Analyzing multilocus microsatellite genotypes using the Bayesian algorithm in STRUCTURE confirmed epidemiological assessment despite the limited variability characterizing these isolates. This is similar to what has previously been reported in T. spiralis in Spain and T. britovi on two Mediterranean islands [23, 26]. Isolates derived from populations generally lacking in genetic variability (as is true for T. spiralis in Europe) may become distinct through successive passages, since inbred parasites lose alleles through genetic drift. Here, some larval cohorts are comprised of individuals assigned to a single cluster (each individual has Q > 0.7) but differing from one another (i.e. WB5, WB7, WB10, and domestic isolates F1d and F2). This suggests that these cohorts likely have two lineages that have undergone generations of inbreeding. Other cohorts harbor admixed individuals showing a plethora of different patterns of membership (0.3 < Q > 0.7), indicating that they may have undergone more recent admixture. This pattern occurred primarily in cohorts from wild boar, indicating significant gene flow among wildlife isolates. More hosts likely contribute to the sylvatic cycle, since wild hosts will eat from multiple infected carcasses over their lifetime. The admixed patterns in the wild samples described here likely reflect the history of sequential infections in the lifespan of wild animals.
However, the evolutionary forces driving genetic diversity depend on the amount of genetic variability in a population. In cases of species as homogeneous as T. spiralis in Europe, which has a small effective population size, the admixture level is limited by the number of genotypes circulating in the environment [44]. Of the parasites sampled from wild boar, those of WB6 most closely resembled those from the two farms; this is notable, given how far away WB6 was hunted from these farms. Low overall genetic variability of T. spiralis in Poland increases the likelihood that geographically disparate isolates share genetic similarities.

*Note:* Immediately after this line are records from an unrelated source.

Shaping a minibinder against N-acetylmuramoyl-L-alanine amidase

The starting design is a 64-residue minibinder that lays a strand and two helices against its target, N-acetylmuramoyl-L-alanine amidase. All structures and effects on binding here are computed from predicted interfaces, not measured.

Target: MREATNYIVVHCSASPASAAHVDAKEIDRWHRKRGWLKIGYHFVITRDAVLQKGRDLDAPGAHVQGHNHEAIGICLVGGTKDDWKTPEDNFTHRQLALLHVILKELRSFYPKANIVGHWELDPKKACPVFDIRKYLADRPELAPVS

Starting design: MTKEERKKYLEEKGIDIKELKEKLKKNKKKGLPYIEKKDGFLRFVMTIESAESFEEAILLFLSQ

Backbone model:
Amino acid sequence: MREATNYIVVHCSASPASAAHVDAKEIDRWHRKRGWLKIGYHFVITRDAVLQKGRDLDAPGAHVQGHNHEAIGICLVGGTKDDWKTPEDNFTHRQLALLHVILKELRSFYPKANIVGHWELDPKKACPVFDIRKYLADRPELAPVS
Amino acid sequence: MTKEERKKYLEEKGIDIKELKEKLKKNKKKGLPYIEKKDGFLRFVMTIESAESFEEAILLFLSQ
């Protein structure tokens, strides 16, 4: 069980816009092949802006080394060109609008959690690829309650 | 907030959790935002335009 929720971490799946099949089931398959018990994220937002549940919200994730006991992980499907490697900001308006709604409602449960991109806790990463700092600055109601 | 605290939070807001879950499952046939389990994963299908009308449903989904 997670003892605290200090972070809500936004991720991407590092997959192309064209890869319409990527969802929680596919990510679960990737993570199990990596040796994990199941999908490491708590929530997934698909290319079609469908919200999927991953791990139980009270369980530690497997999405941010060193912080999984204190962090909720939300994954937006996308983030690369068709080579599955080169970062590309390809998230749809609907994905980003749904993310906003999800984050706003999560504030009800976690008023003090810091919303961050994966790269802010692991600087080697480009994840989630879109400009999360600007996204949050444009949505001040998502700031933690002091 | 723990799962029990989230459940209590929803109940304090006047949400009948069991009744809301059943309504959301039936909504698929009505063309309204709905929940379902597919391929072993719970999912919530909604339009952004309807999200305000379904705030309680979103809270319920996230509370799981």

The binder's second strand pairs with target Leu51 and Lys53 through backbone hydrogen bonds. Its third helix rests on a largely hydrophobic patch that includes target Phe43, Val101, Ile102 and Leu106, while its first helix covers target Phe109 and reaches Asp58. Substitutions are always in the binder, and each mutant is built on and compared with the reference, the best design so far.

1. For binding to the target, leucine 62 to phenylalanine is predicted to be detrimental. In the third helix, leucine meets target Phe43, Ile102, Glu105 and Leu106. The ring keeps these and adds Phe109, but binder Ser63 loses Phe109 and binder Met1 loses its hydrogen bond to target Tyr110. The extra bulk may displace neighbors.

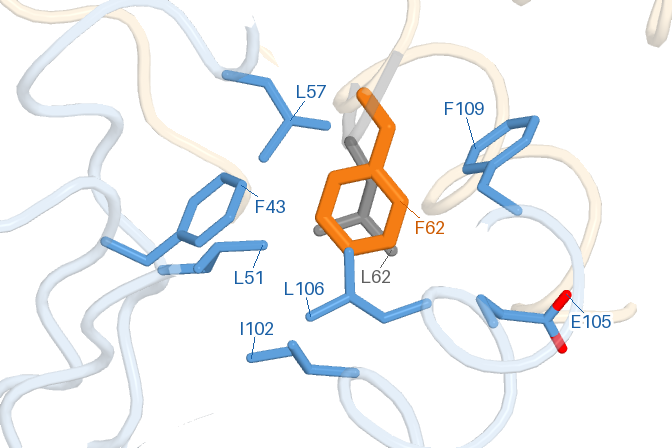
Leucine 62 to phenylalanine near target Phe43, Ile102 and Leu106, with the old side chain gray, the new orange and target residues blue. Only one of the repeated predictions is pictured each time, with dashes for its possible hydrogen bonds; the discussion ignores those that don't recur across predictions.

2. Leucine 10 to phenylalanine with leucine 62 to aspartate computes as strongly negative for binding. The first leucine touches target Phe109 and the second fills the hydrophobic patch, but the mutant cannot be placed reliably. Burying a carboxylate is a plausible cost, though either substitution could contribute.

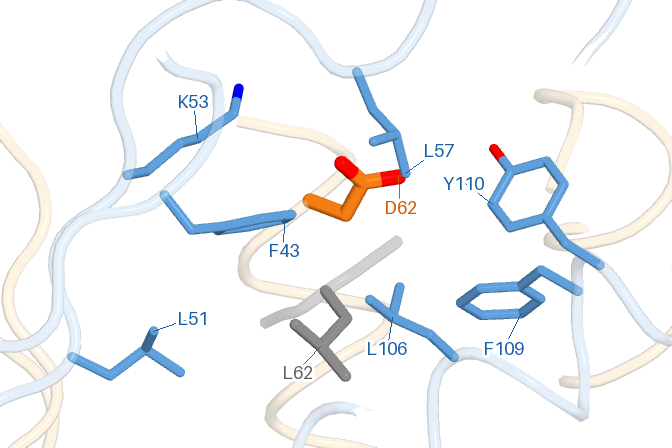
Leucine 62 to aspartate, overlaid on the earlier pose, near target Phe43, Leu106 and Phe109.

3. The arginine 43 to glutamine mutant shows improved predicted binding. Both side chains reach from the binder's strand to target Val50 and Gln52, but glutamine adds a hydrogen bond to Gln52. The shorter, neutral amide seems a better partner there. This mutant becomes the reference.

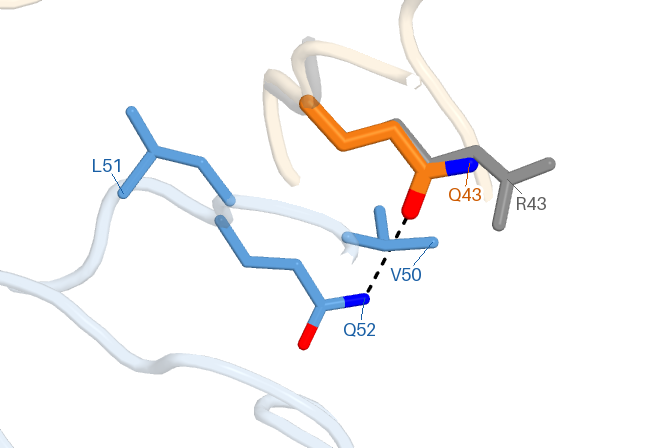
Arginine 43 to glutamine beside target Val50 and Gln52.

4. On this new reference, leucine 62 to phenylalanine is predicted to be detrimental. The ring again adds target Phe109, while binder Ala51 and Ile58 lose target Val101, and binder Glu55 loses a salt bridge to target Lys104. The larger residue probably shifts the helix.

In Trichinella spp., transmission of larvae from wild to domestic hosts typically occurs as a single, isolated event. The limited number and relatedness of larvae ingested in a single meal often results in further inbreeding in the domestic host. This inbreeding leads to clonal expansions that differ from subpopulations in other hosts. We have demonstrated that epidemiologically related infections can be recognized as especially similar even when genetic variability is low (with fewer than two alleles per locus and an expected heterozygosity of only 10%). This was only achieved through the use of microsatellite loci, which proved variable, despite the low genetic variability among European T. spiralis subpopulations. Although outbreak tracing would be further aided by greater polymorphism or the occurrence of private alleles, we conclude that these markers can help traceback efforts even under conditions of limited overall genetic variability.